Cable TV's HBO on Thursday launched a new division under its HBO Films label to leverage the group's reputation for high-quality series and movies and expand into the world of independent film distribution. The new division, HBO Films Domestic Theatrical Releasing, will be headed by out film exec Dennis O'Connor, who as marketing chief for United Artists films spearheaded the release for Oscar-winning Bowling for Columbine. In addition, HBO Films is banding with sister company New Line Cinema and its Fine Line specialty film label to distribute films theatrically. The companies are all owned by media conglomerate AOL Time Warner.
"We feel we can bring HBO's unique marketing and promotional skills to help some of these [specialty] movies...find an audience in the theatrical marketplace," Colin Callendar, president of HBO Films, said in a statement. First up is American Splendor, a movie that blends nonfiction and fiction filmmaking in a story about comic book writer Harvey Pekar. Splendor won the Grand Jury Prize for the best drama at 2003's Sundance Film Festival and hits theaters in August. It will be followed in October by gay director Gus Van Sant's Elephant, a dark look inside American high schools that won the coveted Palme d'Or and earned Van Sant a Best Director award at May's Cannes Film Festival in France.
Because they lack the multimillion-dollar marketing budgets of major Hollywood studio movies, art-house films thrive or dive on word-of-mouth publicity.

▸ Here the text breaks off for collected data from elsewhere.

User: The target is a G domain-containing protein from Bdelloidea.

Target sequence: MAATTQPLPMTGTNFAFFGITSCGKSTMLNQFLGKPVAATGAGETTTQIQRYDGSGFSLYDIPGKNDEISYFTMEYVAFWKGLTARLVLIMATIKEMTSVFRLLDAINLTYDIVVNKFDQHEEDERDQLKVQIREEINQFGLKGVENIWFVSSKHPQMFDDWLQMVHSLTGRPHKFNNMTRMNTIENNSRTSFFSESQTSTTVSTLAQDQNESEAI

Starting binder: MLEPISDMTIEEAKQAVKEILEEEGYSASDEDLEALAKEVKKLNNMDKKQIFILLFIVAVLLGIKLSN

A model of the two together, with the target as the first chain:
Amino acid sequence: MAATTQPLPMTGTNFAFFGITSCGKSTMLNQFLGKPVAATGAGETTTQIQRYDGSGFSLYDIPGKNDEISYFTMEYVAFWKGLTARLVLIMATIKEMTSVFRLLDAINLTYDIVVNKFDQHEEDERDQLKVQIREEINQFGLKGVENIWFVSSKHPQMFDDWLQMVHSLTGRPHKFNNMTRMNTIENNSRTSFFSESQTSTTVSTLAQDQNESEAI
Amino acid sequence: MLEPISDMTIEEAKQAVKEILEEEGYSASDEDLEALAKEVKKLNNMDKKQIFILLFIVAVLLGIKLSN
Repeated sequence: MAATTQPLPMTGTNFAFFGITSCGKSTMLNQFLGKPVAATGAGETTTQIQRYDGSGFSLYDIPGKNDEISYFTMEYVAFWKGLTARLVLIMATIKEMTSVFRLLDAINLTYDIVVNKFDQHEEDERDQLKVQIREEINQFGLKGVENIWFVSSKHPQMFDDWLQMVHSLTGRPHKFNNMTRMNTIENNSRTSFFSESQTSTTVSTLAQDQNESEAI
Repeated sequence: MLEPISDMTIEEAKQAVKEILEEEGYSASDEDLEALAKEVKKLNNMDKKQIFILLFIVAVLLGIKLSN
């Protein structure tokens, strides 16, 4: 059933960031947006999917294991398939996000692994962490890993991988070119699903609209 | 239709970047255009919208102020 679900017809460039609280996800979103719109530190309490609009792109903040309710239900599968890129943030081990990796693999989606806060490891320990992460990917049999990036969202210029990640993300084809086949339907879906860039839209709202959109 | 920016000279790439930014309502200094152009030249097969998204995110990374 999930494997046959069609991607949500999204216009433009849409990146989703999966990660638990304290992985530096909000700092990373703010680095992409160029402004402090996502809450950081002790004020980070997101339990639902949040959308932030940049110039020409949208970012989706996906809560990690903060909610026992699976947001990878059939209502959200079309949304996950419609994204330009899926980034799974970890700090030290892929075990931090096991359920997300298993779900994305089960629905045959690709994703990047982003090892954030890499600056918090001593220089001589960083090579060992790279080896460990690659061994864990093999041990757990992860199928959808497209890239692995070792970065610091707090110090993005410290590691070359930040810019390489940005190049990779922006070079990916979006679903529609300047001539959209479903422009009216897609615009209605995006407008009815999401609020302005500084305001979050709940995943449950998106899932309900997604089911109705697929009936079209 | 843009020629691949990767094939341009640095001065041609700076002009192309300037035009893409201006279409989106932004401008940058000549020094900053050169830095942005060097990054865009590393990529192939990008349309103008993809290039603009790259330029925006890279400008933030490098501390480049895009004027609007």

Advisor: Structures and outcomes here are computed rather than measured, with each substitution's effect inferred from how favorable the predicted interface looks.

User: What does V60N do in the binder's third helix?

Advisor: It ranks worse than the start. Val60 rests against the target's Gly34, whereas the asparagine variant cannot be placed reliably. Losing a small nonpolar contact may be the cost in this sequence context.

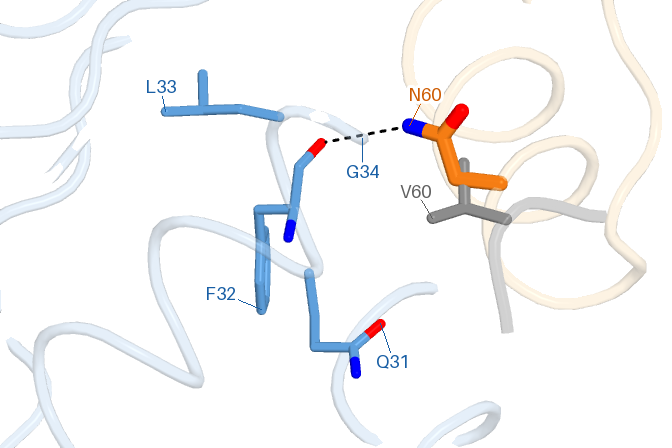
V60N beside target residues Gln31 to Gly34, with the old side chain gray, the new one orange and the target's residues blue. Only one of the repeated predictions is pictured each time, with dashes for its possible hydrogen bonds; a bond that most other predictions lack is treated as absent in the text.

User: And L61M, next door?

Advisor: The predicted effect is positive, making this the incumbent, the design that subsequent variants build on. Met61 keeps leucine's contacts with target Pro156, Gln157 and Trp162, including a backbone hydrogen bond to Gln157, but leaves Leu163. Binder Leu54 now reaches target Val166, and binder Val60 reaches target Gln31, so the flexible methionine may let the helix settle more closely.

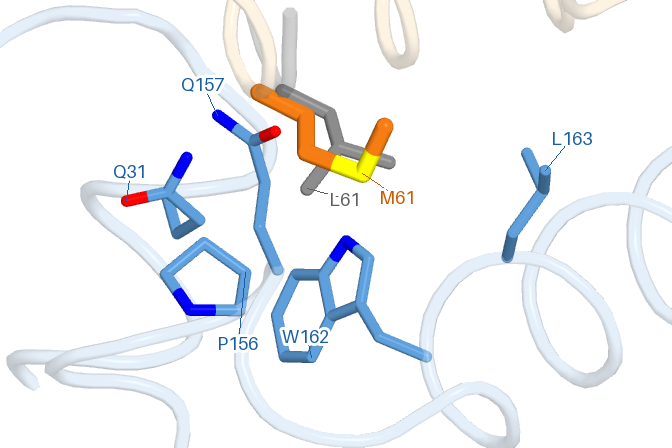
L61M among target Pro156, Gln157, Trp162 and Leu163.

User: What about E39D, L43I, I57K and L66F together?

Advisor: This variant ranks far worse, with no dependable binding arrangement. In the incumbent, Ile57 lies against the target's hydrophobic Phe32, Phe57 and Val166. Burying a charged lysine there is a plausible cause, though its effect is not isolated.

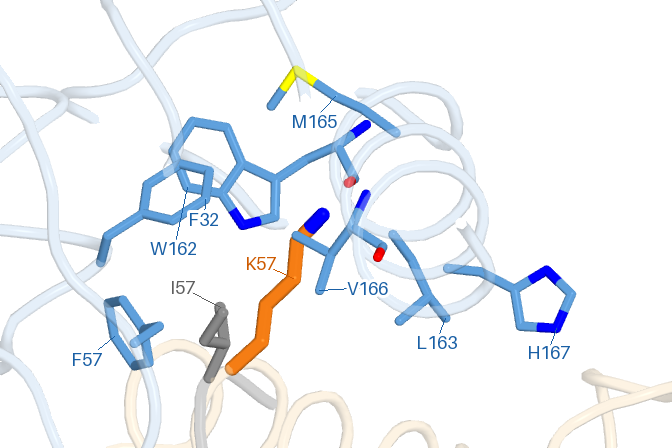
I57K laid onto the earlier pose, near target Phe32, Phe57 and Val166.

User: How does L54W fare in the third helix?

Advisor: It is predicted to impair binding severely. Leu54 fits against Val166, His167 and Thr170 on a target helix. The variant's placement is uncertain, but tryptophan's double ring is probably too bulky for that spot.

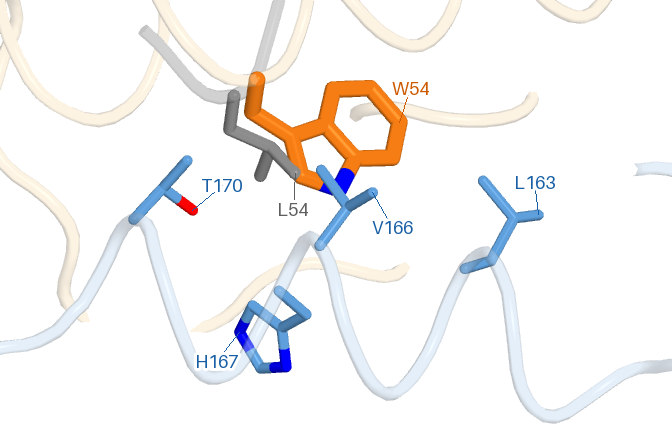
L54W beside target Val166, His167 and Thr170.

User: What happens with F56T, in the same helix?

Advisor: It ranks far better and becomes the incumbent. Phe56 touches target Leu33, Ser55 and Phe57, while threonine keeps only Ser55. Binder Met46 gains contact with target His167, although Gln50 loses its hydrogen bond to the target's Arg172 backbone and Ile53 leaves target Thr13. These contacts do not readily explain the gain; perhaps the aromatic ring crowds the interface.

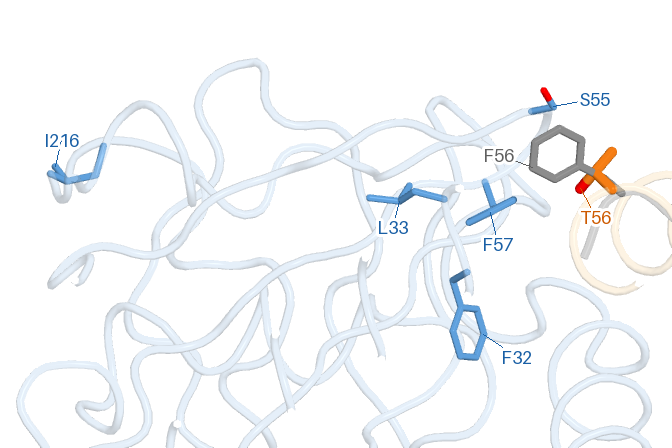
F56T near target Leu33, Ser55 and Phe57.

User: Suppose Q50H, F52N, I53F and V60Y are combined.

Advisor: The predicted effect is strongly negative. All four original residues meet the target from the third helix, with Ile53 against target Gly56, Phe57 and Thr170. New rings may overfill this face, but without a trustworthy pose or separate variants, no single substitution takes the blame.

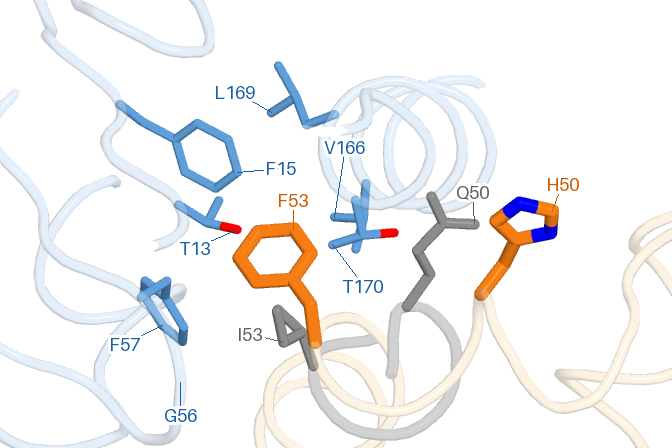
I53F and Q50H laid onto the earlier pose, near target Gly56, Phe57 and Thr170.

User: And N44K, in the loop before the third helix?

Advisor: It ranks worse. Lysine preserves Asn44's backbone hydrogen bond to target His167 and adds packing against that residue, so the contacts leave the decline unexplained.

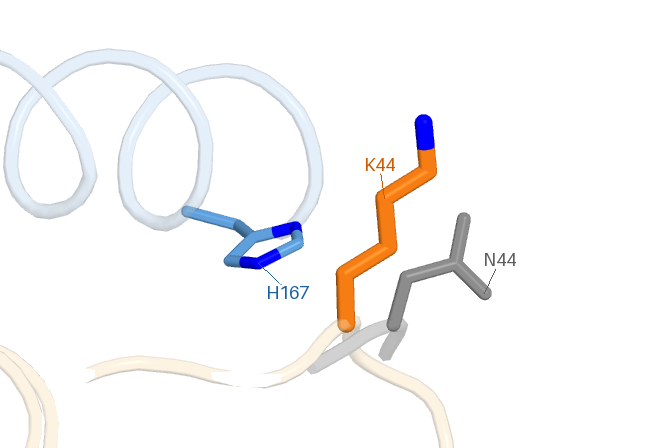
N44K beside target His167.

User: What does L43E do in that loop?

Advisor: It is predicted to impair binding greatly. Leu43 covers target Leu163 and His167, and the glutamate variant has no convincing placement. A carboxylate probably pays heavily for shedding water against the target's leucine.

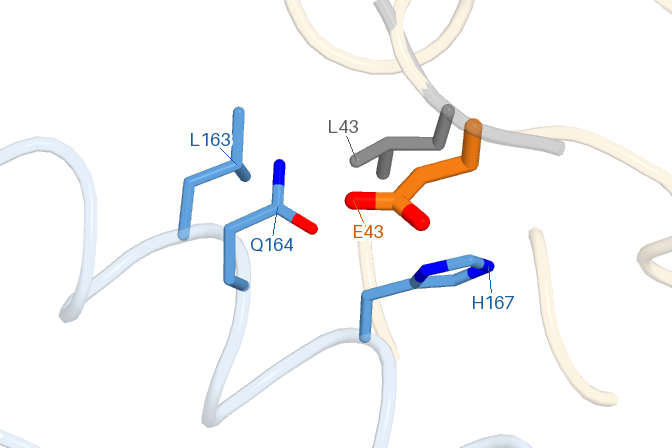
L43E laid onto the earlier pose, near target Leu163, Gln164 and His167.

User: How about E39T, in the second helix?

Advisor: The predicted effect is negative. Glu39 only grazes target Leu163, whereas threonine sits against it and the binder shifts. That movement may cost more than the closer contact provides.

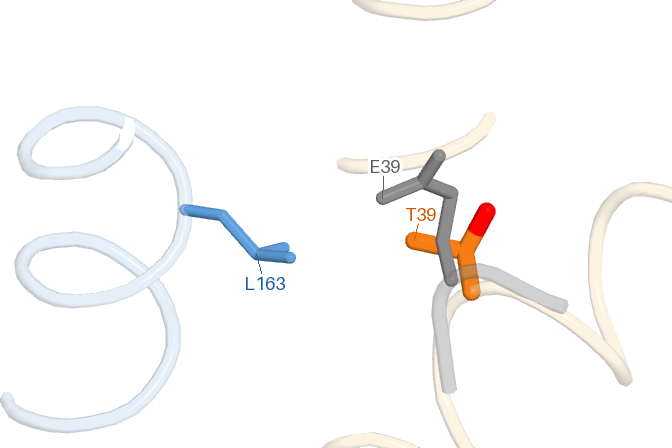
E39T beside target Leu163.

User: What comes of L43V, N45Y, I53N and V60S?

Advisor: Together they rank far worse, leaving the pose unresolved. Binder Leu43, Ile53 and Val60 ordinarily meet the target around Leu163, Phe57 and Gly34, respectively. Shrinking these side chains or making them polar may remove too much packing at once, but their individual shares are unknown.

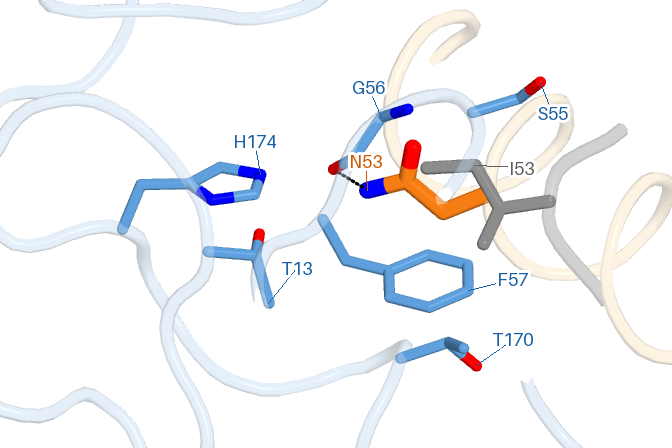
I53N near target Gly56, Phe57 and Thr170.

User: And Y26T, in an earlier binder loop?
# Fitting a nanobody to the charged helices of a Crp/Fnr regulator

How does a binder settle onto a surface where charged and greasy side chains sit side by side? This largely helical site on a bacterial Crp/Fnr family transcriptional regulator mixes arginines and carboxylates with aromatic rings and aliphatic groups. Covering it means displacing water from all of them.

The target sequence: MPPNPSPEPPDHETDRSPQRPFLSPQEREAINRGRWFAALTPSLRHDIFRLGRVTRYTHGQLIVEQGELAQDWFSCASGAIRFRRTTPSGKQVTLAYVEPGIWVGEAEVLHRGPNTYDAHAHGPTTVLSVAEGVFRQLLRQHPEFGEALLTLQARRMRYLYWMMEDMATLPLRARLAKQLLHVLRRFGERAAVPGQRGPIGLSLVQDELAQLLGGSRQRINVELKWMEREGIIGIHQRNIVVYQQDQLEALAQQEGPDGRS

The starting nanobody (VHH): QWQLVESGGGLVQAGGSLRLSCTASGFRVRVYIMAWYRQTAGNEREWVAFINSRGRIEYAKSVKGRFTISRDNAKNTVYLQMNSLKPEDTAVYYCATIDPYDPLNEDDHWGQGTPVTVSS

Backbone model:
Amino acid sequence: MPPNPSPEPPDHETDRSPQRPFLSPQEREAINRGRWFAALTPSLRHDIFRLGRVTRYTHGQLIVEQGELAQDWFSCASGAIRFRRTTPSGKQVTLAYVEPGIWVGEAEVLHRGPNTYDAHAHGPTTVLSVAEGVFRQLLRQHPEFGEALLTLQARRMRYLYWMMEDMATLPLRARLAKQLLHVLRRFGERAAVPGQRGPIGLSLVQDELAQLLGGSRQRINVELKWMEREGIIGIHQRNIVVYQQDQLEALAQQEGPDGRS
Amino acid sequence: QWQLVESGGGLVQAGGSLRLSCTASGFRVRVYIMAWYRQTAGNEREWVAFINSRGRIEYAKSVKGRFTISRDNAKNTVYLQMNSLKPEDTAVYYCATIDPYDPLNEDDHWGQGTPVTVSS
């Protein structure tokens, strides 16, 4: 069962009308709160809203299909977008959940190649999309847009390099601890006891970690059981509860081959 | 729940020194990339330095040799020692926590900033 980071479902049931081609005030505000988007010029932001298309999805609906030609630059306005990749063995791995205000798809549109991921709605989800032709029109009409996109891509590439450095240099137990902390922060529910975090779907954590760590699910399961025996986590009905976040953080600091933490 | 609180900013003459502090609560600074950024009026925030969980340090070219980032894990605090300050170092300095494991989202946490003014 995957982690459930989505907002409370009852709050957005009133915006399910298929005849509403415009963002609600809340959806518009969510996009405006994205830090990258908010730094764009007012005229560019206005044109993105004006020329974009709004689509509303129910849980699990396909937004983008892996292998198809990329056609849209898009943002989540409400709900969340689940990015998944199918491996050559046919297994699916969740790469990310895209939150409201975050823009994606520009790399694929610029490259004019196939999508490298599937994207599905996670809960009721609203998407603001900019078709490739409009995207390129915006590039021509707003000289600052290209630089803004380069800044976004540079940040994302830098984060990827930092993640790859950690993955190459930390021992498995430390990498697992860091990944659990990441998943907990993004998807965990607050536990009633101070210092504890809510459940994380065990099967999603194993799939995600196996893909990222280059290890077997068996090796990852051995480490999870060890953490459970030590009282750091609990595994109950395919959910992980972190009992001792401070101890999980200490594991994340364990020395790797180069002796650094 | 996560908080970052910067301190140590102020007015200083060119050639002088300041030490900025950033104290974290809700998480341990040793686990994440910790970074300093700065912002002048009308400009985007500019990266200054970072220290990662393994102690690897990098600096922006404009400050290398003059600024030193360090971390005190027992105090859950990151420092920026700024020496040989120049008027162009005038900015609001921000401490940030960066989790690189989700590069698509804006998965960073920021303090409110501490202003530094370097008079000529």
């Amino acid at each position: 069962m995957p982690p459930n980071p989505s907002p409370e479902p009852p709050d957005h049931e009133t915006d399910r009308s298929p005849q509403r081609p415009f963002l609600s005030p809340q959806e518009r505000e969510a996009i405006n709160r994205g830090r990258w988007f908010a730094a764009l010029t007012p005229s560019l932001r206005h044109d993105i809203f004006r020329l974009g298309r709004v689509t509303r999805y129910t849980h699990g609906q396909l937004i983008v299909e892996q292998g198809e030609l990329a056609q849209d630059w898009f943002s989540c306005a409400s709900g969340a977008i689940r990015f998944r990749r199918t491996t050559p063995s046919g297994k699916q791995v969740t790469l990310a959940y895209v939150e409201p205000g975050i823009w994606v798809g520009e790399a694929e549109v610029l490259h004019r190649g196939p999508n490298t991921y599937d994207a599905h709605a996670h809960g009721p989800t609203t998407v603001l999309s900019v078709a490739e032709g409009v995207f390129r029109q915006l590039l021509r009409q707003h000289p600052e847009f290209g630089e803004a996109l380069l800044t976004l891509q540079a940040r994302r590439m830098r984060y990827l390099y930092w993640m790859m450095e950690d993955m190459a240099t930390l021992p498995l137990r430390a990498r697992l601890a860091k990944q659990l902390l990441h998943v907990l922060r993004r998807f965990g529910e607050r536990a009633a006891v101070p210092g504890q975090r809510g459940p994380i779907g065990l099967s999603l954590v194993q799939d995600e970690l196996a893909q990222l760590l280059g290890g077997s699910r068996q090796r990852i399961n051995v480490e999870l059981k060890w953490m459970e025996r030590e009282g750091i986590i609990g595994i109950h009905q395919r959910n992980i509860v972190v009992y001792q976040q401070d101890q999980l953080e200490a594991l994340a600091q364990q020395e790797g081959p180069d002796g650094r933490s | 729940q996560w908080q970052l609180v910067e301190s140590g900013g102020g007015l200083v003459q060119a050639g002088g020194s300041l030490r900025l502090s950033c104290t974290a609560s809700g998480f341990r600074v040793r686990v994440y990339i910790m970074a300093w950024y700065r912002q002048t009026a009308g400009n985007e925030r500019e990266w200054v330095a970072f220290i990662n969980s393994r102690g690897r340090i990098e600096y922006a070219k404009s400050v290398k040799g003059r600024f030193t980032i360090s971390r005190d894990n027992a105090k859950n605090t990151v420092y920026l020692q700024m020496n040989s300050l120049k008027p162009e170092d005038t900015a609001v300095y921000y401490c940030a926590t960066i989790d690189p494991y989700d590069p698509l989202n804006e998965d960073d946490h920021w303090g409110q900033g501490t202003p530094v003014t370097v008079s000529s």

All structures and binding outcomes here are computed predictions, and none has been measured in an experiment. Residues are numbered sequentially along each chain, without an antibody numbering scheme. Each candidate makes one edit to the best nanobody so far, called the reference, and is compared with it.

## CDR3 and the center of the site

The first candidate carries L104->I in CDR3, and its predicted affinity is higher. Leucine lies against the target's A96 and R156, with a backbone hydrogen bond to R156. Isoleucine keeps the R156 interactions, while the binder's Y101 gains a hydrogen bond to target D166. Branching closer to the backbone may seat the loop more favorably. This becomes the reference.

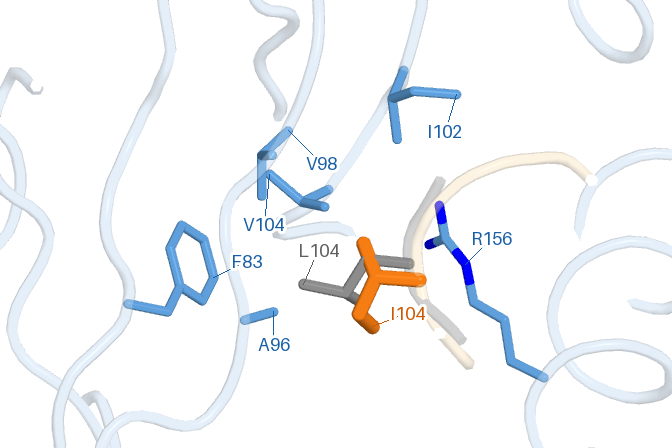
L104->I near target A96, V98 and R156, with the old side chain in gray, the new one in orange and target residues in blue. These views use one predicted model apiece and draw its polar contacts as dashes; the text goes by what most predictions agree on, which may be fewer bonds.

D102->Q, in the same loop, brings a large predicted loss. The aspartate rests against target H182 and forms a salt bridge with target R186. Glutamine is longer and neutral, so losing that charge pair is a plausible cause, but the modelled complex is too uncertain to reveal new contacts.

HBO believes its clout as a maker of award-winning TV shows like The Sopranos and made-for-TV movies such as Band of Brothers can help boost the fortunes of specialty films.
The deal with New Line-Fine Line gives them an immediate foot in the door in art-house theaters around the world. HBO first got its feet wet in the market with last year's Real Women Have Curves, a drama about Hispanic women that was an audience favorite at Sundance and went on to earn $6 million in theaters, which is a success by indie standards. Callendar said HBO's big-budget event movies like Band of Brothers would remain a staple of the cable TV channel.